Mario Maccarone loves Fitzroy, even if he misses some of those that have disappeared

When Mario Maccarone started Marios Café back in the ’80s with his best friend Mario De Pasquale, they would fantasise about the future. “We used to dream about Melbourne having more cafés, and now of course they’re everywhere,” he says. “Within a few years of opening, we had people travelling from all parts of Melbourne to eat at Marios.”

Brunswick Street has been kind to Marios Café since it opened its doors on that day in April 1987. “At the time, Fitzroy was very low-rental – most of the shopfronts were either boarded up, or musicians were living in the shopfronts, with the windows curtained off.” Now they’re a destination: “We’re a bit of a landmark in Brunswick Street. We get lots of interstate and international people coming to find us.”

Still, running a café in Fitzroy for almost 30 years is both a blessing and a curse. As Mario says, “Fitzroy has gone from being a part of town that a lot of people didn’t even want to go near, to being the absolute hub of Melbourne – but there are downsides to being a hub. In our part of Brunswick Street there’s the new trend of what I called ‘stand and eat’ – people standing around eating fast food in the street. Right now within cooee of Mario’s there are three souvlaki shops, and they’re open all night. Ten or 15 years ago, there was none of that. It was all sit down eating and drinking.”

Mario misses the transient population, saying that, “Fitzroy has turned into the mortgage belt of Melbourne. Twenty years ago kids were renting in the back streets. Now people are buying in the back streets and their disposable income is less, which means they eat out less. Twenty-five years ago, just about all our staff lived in Fitzroy. Now, virtually none of them do. They can’t afford the rentals.”

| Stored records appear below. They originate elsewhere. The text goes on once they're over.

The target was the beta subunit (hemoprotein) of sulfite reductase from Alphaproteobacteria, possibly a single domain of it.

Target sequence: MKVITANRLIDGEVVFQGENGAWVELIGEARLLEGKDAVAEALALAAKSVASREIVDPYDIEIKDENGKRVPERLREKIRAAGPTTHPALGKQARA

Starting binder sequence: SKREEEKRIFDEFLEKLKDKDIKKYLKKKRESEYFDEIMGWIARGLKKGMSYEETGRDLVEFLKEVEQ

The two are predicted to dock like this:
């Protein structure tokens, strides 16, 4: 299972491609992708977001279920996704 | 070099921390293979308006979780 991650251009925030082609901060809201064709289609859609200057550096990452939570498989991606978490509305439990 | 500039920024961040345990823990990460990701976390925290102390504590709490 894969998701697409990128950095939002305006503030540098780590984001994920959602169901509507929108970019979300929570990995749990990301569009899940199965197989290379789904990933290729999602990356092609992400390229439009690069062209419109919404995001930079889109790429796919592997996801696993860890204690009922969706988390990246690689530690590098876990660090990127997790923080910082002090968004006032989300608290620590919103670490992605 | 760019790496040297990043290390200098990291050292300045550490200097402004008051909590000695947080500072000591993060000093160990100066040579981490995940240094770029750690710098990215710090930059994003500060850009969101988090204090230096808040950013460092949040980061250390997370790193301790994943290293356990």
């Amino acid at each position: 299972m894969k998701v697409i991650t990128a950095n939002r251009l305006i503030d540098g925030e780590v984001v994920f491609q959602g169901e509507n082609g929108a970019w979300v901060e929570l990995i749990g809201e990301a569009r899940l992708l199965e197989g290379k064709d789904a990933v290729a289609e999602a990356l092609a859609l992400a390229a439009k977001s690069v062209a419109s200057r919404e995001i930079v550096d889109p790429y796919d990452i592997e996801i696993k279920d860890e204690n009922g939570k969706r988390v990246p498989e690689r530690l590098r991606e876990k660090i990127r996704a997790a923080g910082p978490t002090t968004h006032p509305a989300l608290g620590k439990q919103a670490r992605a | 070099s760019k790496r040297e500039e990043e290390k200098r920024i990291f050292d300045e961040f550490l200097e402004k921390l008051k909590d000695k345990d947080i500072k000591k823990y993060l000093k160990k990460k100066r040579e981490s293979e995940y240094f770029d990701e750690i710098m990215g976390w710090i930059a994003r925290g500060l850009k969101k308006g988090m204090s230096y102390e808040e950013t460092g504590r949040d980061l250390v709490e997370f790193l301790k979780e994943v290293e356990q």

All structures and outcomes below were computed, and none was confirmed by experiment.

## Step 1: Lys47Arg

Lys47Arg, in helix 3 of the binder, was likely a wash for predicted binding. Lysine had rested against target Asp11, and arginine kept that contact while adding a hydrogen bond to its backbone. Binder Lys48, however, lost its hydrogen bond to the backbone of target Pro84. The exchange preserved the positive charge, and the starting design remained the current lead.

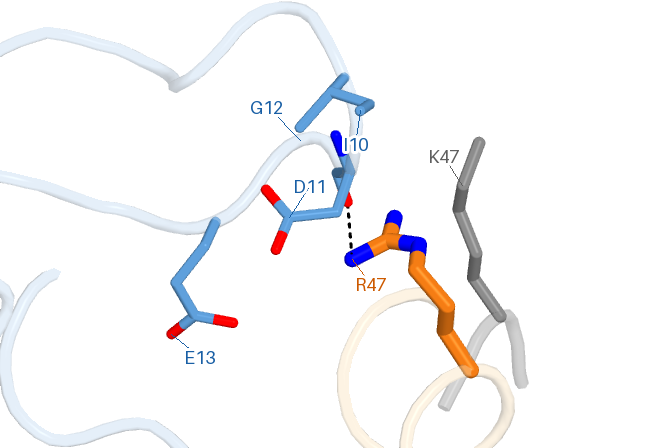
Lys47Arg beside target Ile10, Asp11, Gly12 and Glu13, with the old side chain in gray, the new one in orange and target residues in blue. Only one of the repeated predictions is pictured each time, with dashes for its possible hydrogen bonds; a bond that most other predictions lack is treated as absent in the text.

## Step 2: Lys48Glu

Overall, Mario laments that there is now a lack of diversity in the area. “You walk up and down the street and everything’s either a food outlet or a retail outlet.” He provides the example of an elderly Italian couple that used to run a grocery store “with fabulous cheeses. They were there for 40 years, and they embraced the changing clientele, until eventually someone came along and offered them enough money, and they were gone.”

Marios Café, 303 Brunswick St, Fitzroy.